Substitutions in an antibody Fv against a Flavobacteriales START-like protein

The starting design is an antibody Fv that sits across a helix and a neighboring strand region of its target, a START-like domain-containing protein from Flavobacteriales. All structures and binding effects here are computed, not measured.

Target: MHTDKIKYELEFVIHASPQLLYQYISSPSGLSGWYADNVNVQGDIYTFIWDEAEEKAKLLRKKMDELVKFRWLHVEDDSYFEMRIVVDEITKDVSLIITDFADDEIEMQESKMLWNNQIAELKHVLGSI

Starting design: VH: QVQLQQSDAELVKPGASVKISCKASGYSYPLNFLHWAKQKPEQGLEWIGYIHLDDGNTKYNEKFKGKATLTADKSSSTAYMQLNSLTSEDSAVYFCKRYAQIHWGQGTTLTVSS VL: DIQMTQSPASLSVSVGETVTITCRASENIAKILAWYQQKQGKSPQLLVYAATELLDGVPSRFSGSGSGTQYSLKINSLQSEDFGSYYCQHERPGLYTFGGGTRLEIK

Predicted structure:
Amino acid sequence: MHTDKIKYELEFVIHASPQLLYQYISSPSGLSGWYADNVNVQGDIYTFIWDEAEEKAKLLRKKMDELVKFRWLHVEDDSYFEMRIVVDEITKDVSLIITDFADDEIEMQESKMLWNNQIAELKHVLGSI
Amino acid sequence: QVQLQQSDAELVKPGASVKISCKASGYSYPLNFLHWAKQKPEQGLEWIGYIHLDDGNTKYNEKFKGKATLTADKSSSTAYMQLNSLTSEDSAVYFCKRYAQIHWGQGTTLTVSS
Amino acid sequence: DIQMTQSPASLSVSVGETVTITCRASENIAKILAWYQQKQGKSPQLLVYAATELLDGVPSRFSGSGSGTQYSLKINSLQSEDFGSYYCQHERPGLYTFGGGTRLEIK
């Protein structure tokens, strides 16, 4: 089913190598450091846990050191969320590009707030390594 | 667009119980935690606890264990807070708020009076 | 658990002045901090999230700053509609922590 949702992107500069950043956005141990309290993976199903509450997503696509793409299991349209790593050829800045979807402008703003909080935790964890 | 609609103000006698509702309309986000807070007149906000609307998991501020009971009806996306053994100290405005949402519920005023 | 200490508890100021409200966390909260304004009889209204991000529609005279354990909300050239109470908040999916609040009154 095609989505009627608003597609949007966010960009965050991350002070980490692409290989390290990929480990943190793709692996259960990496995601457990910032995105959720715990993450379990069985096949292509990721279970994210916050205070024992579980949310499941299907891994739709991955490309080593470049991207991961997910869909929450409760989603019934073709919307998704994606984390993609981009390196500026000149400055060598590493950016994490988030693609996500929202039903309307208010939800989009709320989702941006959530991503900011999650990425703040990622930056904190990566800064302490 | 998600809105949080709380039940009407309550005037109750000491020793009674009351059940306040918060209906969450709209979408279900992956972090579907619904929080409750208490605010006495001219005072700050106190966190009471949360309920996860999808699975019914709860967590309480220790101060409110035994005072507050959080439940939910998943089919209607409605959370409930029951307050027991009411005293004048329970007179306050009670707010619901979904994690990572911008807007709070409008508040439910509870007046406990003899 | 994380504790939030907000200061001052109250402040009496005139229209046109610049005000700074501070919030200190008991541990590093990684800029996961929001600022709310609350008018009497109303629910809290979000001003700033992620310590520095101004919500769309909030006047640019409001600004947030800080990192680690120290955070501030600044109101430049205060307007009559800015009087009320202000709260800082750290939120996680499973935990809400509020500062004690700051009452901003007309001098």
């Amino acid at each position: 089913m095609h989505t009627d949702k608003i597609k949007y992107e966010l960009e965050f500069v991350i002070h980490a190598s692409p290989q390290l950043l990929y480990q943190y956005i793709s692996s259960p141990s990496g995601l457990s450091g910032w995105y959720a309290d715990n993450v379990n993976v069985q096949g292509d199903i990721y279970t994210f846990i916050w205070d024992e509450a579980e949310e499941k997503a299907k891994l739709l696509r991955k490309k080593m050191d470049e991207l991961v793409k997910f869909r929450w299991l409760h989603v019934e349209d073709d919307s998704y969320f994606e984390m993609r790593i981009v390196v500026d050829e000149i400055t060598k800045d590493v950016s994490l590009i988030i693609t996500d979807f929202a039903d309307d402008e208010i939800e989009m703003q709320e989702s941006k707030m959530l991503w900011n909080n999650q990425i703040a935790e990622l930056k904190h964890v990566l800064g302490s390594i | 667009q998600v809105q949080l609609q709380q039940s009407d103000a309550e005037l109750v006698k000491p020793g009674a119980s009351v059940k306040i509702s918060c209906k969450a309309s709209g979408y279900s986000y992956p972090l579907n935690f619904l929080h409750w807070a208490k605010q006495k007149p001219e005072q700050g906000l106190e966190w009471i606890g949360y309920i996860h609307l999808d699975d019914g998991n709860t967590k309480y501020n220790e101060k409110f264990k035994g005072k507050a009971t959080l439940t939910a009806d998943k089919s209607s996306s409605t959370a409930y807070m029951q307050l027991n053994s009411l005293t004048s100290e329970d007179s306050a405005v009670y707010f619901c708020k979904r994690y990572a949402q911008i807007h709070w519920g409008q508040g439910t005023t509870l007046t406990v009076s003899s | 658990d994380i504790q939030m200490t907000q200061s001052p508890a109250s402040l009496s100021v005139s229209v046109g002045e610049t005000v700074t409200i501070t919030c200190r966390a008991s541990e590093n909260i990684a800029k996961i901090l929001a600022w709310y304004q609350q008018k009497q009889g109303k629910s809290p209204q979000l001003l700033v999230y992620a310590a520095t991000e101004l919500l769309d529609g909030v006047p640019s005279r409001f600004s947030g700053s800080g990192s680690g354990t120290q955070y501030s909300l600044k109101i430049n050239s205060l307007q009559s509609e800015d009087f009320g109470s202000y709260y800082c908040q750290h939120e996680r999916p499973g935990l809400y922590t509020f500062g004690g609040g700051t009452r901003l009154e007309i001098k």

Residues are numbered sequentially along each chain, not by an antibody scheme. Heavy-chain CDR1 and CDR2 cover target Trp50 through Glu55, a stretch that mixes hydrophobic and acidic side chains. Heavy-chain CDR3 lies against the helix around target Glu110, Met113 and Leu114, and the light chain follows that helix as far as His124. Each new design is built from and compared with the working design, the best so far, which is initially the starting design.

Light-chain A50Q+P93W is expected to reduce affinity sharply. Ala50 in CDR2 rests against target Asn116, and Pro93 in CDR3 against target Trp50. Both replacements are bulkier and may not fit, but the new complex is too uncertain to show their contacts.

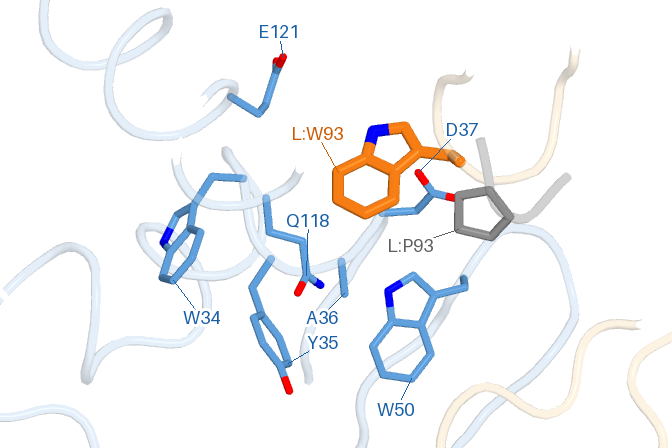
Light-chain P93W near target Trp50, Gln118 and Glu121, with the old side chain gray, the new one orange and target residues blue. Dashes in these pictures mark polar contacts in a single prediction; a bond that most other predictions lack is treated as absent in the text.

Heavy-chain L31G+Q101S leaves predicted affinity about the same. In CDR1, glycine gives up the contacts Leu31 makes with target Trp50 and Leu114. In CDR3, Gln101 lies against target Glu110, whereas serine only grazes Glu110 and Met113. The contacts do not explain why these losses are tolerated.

━━━━━━━━━━

■ **What you should do**: Check each line of the data above for the word "with" and copy the ones where it is found.

■ **Written response**:
Residues are numbered sequentially along each chain, not by an antibody scheme. Heavy-chain CDR1 and CDR2 cover target Trp50 through Glu55, a stretch that mixes hydrophobic and acidic side chains. Heavy-chain CDR3 lies against the helix around target Glu110, Met113 and Leu114, and the light chain follows that helix as far as His124. Each new design is built from and compared with the working design, the best so far, which is initially the starting design.
Light-chain P93W near target Trp50, Gln118 and Glu121, with the old side chain gray, the new one orange and target residues blue. Dashes in these pictures mark polar contacts in a single prediction; a bond that most other predictions lack is treated as absent in the text.
Heavy-chain L31G+Q101S leaves predicted affinity about the same. In CDR1, glycine gives up the contacts Leu31 makes with target Trp50 and Leu114. In CDR3, Gln101 lies against target Glu110, whereas serine only grazes Glu110 and Met113. The contacts do not explain why these losses are tolerated.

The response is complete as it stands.